I came to faith in Jesus Christ as my savior when I was nine years old. My family had been attending Bartlett Baptist Church for a year or so—previously we’d attended a Lutheran church, which my parents thought was a nice middle ground between my father’s Baptist upbringings and my mother’s (casually) Catholic family.
It was spring. I was painfully shy, and never said a word in Sunday school, but I was a good girl. I remember the teacher was a guy that looked kind of like Ron Howard (the redheaded guy from Happy Days). He taught the lesson, which I don’t remember anything about, and at the end said the cheesy “do you know that you know that you know you’ll go to heaven when you die” line.
Suddenly I realized that when the bible talks about sinners, it was talking about Me. Not other people. Good girls, like me. Christ’s sacrifice was for me. I knew I needed to repent, but Sunday school had let out, so I went out to our minivan to wait for my sisters and parents (it was “Safe” to do that twenty years ago), and prayed for forgiveness for my sins, for Jesus as my savior.
Sometime later, I was baptized, along with my mother and sisters. My mother came to faith when I was thirteen. My father, though present and a great dad, was not always an active spiritual leader in our house; when my mother came to the Lord, she took the helm. She had us in church twice a week, in a Christian school, and did the best she could, but she was a fledgling believer, and I felt directionless, like I was striving to live how the bible said but couldn’t quite figure it out on my own.
The private school I attended was hellfire and brimstone; the country church I attended was say-one-thing-and-do-another. It was hard to reconcile the social Christians—who did whatever they wanted but went to church on Sunday—with the authentic Christians. And where does all that brimstone factor in? Which was right? Were some of the ideas in the bible just ideas? Did people truly live them out?
I was privileged to attend Union University for my undergrad. I remember walking on campus for a tour (before my private school deemed UU to be too “secular” to promote to us highschoolers), and feeling that I absolutely needed to be there. I still had so much growing to do in the faith, though I didn’t know it then. I had a lot of pride and a lot of cultural ideas about what my life should be like that didn’t mesh with what the Lord had planned. There I met a fine-looking young man named Bryan. We dated throughout college and were married senior year. Though we dated for years before getting married, it was once that we were married that he became the spiritual leader in our relationship, and my life radically changed.
What followed (and continue to follow…) were the 9 most challenging and best years of my life. We prayed that God take us “out of our comfort zone” and he did—instead of moving to my husband’s home town, like we’d planned, we ended up in Boston for me to get a degree in poetry (dumb? Well it worked out!). We moved to Kentucky for seminary, Georgia for my job, then finally back to the hometown we had hoped to live in at the first.
In the meantime, we faced trials we would have never faced had we been comfortably nested in this hometown. Some weeks we didn’t know where groceries would come from; we scrambled for jobs, some crappier than others, we were the “new couple” again and again, in town after town.

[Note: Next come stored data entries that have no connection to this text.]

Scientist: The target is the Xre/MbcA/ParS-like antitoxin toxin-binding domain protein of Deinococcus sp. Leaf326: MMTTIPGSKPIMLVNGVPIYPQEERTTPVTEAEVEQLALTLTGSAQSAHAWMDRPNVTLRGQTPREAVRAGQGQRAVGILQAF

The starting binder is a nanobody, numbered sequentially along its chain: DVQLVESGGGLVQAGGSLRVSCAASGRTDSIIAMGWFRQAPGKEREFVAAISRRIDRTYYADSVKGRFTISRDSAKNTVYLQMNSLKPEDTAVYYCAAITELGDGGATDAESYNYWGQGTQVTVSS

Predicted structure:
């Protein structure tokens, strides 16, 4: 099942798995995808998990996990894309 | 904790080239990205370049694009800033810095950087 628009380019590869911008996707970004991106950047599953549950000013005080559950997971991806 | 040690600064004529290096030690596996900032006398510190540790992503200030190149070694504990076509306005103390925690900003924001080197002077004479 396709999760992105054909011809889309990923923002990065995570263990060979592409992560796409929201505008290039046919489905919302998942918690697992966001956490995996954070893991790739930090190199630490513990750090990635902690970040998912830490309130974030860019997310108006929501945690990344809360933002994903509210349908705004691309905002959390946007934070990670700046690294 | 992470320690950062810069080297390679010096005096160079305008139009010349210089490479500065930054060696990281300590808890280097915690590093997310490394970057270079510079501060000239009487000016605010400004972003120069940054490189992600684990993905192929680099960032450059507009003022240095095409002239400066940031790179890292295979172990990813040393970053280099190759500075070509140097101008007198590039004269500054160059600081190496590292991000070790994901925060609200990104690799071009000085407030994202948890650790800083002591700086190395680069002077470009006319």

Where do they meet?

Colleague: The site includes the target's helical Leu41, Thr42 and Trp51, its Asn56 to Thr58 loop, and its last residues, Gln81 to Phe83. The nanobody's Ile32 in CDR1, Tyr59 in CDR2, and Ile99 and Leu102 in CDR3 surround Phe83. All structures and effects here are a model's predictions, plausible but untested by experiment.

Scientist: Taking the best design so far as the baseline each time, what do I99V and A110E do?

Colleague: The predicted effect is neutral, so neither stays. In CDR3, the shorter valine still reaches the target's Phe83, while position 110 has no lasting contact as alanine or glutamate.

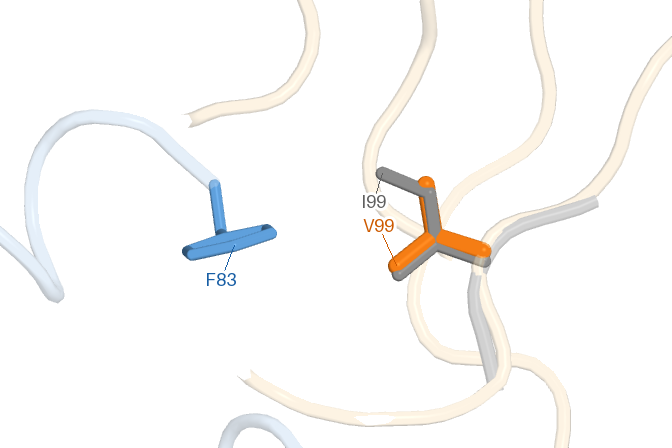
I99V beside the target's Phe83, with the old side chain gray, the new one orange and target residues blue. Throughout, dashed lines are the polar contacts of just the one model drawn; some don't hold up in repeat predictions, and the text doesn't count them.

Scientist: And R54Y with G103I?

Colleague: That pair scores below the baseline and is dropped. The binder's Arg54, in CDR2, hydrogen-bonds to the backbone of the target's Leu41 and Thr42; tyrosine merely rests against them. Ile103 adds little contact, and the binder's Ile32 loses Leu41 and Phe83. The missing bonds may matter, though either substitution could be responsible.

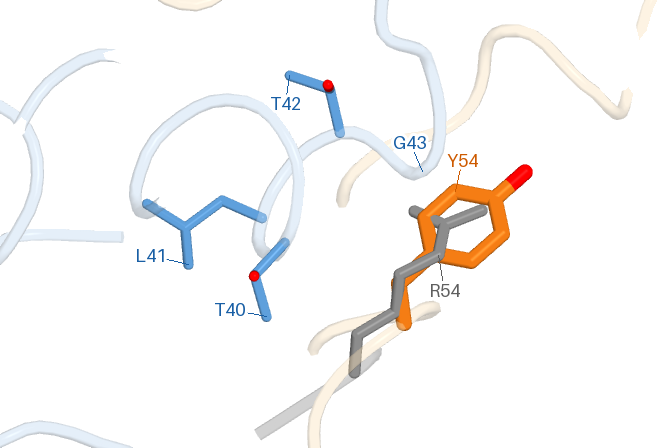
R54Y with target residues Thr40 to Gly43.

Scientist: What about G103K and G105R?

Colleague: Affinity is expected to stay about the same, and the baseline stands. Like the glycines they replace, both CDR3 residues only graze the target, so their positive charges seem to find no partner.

Bryan worked in ministry a few places, had good experiences and bad experiences. We were sacrificially cared for by some churches, burnt by others. We made friends that changed how we viewed the world and Christianity—I can name ladies that taught me so much about hospitality, marriage, motherhood. I’m grateful for all of them.
Sometimes I still can’t believe we ended up here, after all this time. We are involved in a church we love, a mission we want to work toward, and starting a small group this fall. I love my friends here, our life here. Bryan is still looking for that perfect job, and I would not be surprised if full-time ministry is somewhere in his future, but right now we are waiting to see what the Lord has for us next. We don’t look it, but we’ve been risk takers—each move, each new job, even each new child was leaping out in faith into the Father’s arms.
My highschool self would be freaking out right now. I gave up my career to be home with my kids (I vividly remember telling an old roommate that that was a dumb idea and a waste…so sorry! i knew nothing!), our budget is tighter than i’d care to say, and we have three kids under four years old…and want more, and i’m even homeschooling, which is weird no matter how “cool” i try to make it sound. this isn’t the life i planned for myself, but it is such a good life. I’m thankful for what God has done and eager to see what He does next.
Eccl 5:18-20 (voice bible)
Then it dawned on me that this is good and proper: to eat and drink and find the good in all the toil that we undertake under the sun during the few days God has given, for this is our lot in life. Also, God gives wealth, possessions, and power to enjoy those things, and He allows them to accept their lot in life and to enjoy hard work. This is God’s gift. For people like this have no time to despair over life because God keeps them so busy with a deep-seated joy.